DESCRIPTION OF THE TASK — The answer must consist only of the lines from the line with "Consultant: Likely a large loss." to the line with "Y to F at 54, with", both included, exactly as they stand below.

EXTRACTED RECORDS —
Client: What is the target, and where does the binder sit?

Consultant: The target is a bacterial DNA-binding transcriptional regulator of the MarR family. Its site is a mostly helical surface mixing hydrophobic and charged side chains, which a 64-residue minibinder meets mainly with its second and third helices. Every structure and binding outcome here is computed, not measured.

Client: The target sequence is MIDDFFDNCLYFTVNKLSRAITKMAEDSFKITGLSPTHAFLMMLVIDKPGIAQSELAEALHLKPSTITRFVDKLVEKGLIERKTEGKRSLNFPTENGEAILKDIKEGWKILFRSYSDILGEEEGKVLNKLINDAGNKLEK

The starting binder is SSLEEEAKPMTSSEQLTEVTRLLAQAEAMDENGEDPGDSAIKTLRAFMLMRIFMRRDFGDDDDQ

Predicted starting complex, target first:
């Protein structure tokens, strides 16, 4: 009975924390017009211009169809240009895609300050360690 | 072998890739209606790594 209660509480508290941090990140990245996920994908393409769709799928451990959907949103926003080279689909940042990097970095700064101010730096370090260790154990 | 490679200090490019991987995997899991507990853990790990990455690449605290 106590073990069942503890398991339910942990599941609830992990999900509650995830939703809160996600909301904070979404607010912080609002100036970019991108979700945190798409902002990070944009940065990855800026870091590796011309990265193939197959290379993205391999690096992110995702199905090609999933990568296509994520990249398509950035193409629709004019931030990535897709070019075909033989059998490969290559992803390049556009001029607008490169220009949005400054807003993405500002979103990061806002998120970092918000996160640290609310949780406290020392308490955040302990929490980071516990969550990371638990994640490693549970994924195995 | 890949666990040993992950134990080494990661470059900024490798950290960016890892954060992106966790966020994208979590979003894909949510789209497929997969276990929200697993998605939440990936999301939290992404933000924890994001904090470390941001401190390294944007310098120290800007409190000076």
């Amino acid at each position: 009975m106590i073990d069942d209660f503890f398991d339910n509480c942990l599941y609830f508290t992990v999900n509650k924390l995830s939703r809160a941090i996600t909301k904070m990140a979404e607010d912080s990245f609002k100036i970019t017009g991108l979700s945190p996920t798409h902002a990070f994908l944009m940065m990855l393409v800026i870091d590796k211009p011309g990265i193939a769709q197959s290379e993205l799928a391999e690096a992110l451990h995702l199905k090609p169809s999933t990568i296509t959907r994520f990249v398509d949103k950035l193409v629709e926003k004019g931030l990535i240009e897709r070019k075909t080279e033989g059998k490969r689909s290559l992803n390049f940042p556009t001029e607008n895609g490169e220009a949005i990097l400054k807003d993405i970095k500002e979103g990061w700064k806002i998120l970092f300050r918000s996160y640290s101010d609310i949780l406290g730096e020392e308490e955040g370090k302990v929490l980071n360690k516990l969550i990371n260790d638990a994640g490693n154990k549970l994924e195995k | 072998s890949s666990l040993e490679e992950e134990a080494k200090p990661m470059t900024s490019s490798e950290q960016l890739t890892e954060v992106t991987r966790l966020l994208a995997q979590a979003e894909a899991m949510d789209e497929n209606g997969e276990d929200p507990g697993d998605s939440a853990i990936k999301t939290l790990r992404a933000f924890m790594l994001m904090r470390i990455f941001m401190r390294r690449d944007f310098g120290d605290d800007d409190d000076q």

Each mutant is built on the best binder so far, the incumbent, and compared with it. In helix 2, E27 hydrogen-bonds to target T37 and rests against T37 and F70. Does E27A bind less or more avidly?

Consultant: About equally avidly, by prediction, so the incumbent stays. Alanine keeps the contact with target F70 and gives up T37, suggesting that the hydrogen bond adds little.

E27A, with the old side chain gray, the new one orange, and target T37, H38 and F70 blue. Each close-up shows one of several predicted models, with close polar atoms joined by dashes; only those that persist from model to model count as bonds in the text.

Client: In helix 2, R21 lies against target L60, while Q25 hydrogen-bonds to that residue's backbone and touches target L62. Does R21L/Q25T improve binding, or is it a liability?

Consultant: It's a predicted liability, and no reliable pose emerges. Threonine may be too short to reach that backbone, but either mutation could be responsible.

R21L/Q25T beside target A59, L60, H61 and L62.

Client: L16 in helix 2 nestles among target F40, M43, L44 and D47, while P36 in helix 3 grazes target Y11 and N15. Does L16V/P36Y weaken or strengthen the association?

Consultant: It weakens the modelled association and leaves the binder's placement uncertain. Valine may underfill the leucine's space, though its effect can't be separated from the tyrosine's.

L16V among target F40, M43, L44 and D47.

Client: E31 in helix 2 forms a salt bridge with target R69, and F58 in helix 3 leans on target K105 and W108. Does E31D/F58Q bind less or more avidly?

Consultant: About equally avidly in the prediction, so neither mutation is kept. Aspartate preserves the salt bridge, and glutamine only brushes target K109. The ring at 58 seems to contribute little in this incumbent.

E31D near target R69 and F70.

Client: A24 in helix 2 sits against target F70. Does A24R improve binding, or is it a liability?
==
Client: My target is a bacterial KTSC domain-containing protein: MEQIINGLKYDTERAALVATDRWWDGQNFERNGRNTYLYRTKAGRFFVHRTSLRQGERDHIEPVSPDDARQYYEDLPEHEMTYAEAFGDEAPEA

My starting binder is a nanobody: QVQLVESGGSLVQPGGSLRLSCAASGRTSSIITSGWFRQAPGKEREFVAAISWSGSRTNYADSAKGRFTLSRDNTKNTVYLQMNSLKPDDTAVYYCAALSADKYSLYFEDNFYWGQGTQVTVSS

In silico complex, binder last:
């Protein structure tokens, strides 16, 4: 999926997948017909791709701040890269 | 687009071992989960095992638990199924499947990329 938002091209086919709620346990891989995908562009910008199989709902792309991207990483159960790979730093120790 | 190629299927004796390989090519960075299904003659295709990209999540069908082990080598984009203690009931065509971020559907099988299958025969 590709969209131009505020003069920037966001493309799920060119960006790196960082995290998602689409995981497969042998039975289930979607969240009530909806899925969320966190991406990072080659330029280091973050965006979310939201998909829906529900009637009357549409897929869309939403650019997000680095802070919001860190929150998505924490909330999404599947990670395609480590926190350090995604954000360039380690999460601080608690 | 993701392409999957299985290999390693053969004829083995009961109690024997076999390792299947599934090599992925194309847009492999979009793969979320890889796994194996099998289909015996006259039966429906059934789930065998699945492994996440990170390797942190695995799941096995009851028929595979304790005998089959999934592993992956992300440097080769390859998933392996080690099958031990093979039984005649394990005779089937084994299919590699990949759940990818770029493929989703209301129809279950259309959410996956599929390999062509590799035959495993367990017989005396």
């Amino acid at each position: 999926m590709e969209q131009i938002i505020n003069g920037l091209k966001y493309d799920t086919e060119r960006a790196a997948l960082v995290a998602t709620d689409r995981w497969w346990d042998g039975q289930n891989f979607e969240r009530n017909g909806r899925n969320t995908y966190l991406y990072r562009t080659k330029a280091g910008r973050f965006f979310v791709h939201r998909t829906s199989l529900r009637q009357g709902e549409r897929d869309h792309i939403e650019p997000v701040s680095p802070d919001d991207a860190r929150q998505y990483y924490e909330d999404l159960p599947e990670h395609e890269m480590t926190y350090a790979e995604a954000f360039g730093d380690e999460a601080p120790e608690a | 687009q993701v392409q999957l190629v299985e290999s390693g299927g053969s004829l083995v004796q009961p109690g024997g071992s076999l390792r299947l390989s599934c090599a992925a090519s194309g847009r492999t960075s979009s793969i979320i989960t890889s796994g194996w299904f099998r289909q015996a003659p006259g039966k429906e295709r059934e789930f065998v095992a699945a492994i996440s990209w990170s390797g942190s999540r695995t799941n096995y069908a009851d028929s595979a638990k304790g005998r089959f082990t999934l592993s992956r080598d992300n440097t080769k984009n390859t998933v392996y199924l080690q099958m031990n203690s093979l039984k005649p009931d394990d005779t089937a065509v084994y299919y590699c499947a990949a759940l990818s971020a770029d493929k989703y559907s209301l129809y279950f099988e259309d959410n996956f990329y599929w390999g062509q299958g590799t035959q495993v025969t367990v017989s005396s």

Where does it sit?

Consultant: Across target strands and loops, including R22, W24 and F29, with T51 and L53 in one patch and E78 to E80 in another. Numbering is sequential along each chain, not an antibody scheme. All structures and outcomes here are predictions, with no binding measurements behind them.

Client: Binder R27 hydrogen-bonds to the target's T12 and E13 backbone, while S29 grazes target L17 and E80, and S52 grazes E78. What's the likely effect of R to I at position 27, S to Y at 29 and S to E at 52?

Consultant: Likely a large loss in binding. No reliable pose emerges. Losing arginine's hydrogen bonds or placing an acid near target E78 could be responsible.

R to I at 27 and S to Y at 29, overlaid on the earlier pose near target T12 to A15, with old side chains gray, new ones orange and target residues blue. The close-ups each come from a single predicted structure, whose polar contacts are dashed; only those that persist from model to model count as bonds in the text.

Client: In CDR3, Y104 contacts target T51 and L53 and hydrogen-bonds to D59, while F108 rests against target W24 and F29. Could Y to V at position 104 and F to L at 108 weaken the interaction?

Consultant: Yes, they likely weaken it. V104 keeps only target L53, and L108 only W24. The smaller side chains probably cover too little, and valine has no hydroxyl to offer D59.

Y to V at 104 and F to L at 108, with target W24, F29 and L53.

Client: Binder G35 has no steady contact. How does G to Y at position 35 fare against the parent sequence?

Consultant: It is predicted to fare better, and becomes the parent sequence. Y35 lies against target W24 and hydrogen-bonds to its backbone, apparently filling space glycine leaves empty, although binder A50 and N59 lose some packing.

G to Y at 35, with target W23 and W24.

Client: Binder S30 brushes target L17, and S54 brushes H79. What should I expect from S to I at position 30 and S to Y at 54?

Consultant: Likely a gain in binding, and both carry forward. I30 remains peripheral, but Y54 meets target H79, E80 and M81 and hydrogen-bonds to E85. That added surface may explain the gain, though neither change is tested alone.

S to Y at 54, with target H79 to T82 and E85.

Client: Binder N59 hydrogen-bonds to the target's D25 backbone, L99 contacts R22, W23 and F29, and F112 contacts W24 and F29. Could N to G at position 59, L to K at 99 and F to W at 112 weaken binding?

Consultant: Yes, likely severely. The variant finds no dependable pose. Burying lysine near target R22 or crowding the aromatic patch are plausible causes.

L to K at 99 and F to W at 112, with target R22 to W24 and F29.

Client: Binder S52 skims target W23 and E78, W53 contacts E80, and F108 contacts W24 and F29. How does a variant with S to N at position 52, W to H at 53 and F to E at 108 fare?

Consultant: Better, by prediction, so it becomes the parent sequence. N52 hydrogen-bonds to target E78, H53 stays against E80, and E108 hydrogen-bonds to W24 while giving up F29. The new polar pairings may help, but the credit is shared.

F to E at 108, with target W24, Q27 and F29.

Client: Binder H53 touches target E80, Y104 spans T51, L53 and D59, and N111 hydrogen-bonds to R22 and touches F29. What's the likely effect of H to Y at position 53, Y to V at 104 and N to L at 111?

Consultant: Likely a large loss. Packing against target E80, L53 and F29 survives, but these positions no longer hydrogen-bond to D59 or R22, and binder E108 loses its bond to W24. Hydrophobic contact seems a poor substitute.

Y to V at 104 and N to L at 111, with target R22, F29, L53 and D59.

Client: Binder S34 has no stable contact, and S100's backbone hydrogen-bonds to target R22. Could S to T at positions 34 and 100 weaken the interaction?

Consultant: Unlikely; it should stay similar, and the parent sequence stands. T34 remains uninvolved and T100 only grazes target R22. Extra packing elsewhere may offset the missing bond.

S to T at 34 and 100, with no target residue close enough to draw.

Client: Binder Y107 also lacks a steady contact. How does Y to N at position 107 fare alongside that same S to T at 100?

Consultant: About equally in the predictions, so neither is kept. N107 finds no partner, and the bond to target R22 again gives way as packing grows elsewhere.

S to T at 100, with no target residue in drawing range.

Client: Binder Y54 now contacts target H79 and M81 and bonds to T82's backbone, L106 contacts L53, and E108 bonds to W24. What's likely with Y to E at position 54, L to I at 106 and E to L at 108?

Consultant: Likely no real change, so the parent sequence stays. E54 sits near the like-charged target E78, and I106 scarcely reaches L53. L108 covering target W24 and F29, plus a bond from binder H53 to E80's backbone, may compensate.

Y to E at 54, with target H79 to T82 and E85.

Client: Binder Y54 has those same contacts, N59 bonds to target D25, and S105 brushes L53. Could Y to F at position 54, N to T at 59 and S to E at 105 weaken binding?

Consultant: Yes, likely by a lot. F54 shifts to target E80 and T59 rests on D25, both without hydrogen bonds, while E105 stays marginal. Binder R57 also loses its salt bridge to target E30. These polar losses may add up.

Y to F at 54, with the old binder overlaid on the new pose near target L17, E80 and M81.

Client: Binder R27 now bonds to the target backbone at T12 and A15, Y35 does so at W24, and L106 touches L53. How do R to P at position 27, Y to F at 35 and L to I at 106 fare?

WRITTEN SOLUTION —
Consultant: Likely a large loss. Packing against target E80, L53 and F29 survives, but these positions no longer hydrogen-bond to D59 or R22, and binder E108 loses its bond to W24. Hydrophobic contact seems a poor substitute.

Y to V at 104 and N to L at 111, with target R22, F29, L53 and D59.

Client: Binder S34 has no stable contact, and S100's backbone hydrogen-bonds to target R22. Could S to T at positions 34 and 100 weaken the interaction?

Consultant: Unlikely; it should stay similar, and the parent sequence stands. T34 remains uninvolved and T100 only grazes target R22. Extra packing elsewhere may offset the missing bond.

S to T at 34 and 100, with no target residue close enough to draw.

Client: Binder Y107 also lacks a steady contact. How does Y to N at position 107 fare alongside that same S to T at 100?

Consultant: About equally in the predictions, so neither is kept. N107 finds no partner, and the bond to target R22 again gives way as packing grows elsewhere.

S to T at 100, with no target residue in drawing range.

Client: Binder Y54 now contacts target H79 and M81 and bonds to T82's backbone, L106 contacts L53, and E108 bonds to W24. What's likely with Y to E at position 54, L to I at 106 and E to L at 108?

Consultant: Likely no real change, so the parent sequence stays. E54 sits near the like-charged target E78, and I106 scarcely reaches L53. L108 covering target W24 and F29, plus a bond from binder H53 to E80's backbone, may compensate.

Y to E at 54, with target H79 to T82 and E85.

Client: Binder Y54 has those same contacts, N59 bonds to target D25, and S105 brushes L53. Could Y to F at position 54, N to T at 59 and S to E at 105 weaken binding?

Consultant: Yes, likely by a lot. F54 shifts to target E80 and T59 rests on D25, both without hydrogen bonds, while E105 stays marginal. Binder R57 also loses its salt bridge to target E30. These polar losses may add up.

Y to F at 54, with the old binder overlaid on the new pose near target L17, E80 and M81.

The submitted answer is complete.